In many school statistics (or science) projects, you begin by posing a “research question.” In this case, the question might be, “who earns more—women or men?” It will come as no surprise that the answer is “men.” That’s what we have heard about our society today (or in 2013, when the data were taken). So “who earns more” might seem to be a silly question.

Instead of a question, sometimes it makes more sense to make a “claim.” This is a statement about what may be true, that you are going to investigate. Our claim might be, “men earn more that women.”

For this assignment, we gave you a claim, so you don’t have to worry about making one up. But think about other claims you might make about your data (after all, in the next assignment you get to pick your claim), or how your claim might change as you dig deeper and add nuance to your analysis.

In stating your claim, you might also want to say why you think your claim is true. It’s great to have a reason for your claim, but be careful: In most cases for this unit, you won’t have data that will tell you anything about the reasons behind some effect.

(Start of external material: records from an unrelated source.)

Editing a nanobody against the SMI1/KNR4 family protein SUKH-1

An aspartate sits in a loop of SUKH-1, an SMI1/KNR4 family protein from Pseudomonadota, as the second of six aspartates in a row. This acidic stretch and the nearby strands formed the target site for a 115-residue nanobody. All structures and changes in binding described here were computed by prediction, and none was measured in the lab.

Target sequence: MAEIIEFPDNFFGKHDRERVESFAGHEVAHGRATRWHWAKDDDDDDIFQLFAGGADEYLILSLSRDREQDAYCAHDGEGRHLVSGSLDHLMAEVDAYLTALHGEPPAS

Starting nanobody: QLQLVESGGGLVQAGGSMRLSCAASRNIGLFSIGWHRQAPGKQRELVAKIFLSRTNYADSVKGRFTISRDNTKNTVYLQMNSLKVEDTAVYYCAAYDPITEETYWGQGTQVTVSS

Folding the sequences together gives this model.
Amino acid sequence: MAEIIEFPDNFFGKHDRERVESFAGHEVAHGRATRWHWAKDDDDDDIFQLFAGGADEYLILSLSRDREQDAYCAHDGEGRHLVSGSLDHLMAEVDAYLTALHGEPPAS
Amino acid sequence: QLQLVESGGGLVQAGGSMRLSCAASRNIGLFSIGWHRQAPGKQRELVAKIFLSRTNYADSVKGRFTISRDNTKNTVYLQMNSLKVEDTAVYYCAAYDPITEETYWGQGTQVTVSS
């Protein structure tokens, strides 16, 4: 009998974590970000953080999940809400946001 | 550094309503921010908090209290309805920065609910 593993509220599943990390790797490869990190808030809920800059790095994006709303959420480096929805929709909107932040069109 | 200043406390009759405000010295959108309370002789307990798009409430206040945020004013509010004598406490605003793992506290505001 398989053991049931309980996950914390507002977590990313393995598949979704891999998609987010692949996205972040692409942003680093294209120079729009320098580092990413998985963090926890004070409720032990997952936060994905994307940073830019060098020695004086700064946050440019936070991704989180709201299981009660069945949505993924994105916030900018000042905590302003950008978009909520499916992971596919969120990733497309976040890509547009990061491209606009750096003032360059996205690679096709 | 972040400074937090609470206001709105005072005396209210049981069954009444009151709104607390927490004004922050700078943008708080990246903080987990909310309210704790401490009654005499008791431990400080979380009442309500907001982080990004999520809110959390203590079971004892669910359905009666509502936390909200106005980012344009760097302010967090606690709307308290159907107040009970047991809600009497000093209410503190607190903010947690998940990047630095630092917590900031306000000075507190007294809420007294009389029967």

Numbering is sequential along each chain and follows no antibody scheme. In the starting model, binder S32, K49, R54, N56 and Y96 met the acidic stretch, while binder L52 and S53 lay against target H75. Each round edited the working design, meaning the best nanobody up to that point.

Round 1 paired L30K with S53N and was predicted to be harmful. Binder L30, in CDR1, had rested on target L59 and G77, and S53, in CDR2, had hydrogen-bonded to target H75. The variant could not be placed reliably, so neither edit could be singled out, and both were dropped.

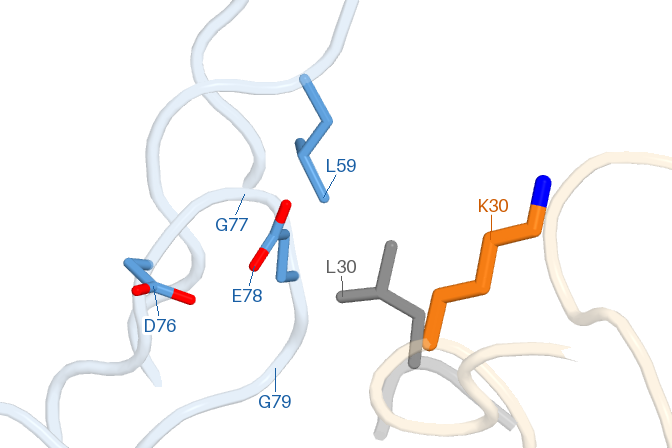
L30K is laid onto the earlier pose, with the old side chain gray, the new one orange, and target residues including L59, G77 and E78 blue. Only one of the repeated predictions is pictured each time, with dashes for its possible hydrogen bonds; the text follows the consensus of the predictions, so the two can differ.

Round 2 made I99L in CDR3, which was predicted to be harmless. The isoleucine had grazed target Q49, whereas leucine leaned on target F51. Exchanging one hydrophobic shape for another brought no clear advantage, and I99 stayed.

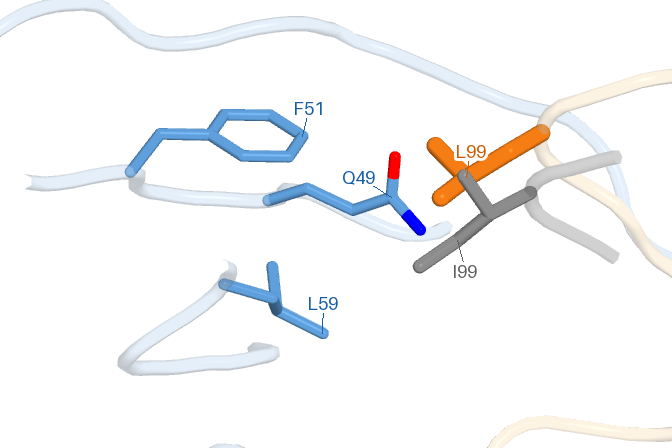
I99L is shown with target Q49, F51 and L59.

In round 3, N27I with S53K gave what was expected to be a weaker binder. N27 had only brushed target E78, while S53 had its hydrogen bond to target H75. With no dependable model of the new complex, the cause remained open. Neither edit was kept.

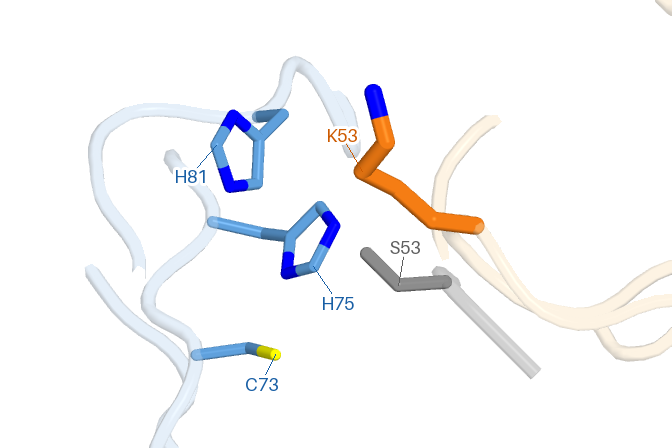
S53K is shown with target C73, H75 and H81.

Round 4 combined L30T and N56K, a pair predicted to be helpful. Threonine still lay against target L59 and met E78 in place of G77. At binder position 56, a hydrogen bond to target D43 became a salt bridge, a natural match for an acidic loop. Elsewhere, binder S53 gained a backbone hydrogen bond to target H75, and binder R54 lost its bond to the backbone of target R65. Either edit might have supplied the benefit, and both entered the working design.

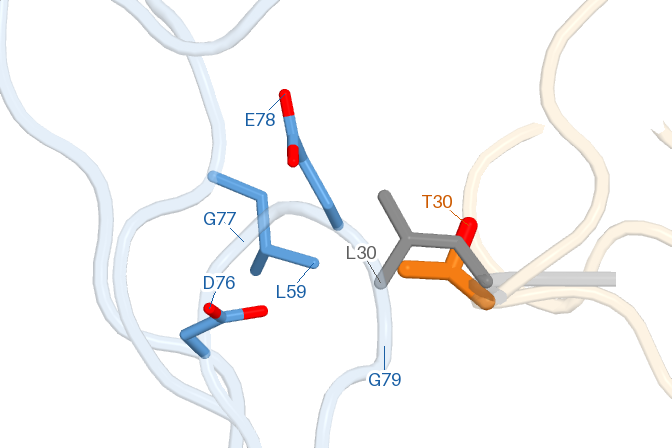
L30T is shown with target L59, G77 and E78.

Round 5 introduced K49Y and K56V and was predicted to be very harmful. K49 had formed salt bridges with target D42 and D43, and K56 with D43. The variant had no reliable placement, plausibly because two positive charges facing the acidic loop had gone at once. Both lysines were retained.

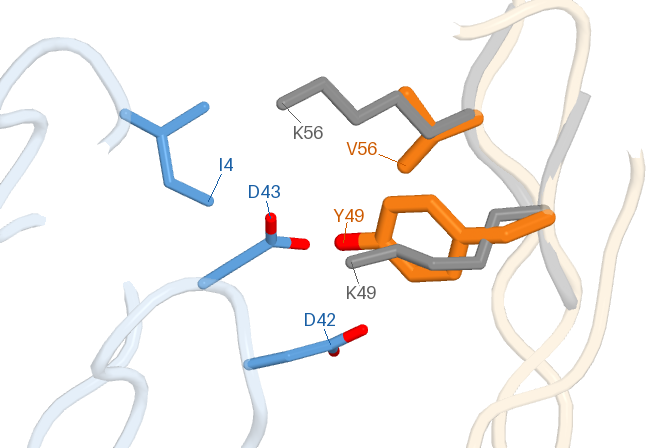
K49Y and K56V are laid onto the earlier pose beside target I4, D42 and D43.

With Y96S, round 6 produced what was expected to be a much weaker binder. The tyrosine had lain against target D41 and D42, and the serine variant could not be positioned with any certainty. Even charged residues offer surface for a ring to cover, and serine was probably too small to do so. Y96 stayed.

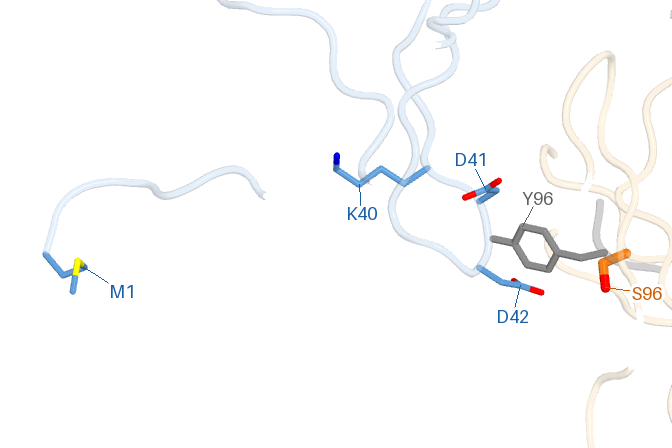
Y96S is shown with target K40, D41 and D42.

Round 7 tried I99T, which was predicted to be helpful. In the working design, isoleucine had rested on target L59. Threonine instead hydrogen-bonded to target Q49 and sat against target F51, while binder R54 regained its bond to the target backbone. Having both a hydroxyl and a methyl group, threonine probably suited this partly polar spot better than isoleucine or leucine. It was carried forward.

For example, you might say that you believe people with more education will earn more because they are qualified for higher-paying jobs. Your data can tell you whether they earn more—we have data about education level and income— but we don’t have any data about the educational requirements of the jobs they have.

It’s fine to include reasons if you have them, but keep any claim about your data separate from the reasons just as we did above. Here’s how to do it wrong:

I claim that people with more education are better-qualified for high-paying jobs, and as a result they earn more.

See how that’s different? You can’t make a graph about job qualifications. Keep it separate, even if the separator is just the word “because.”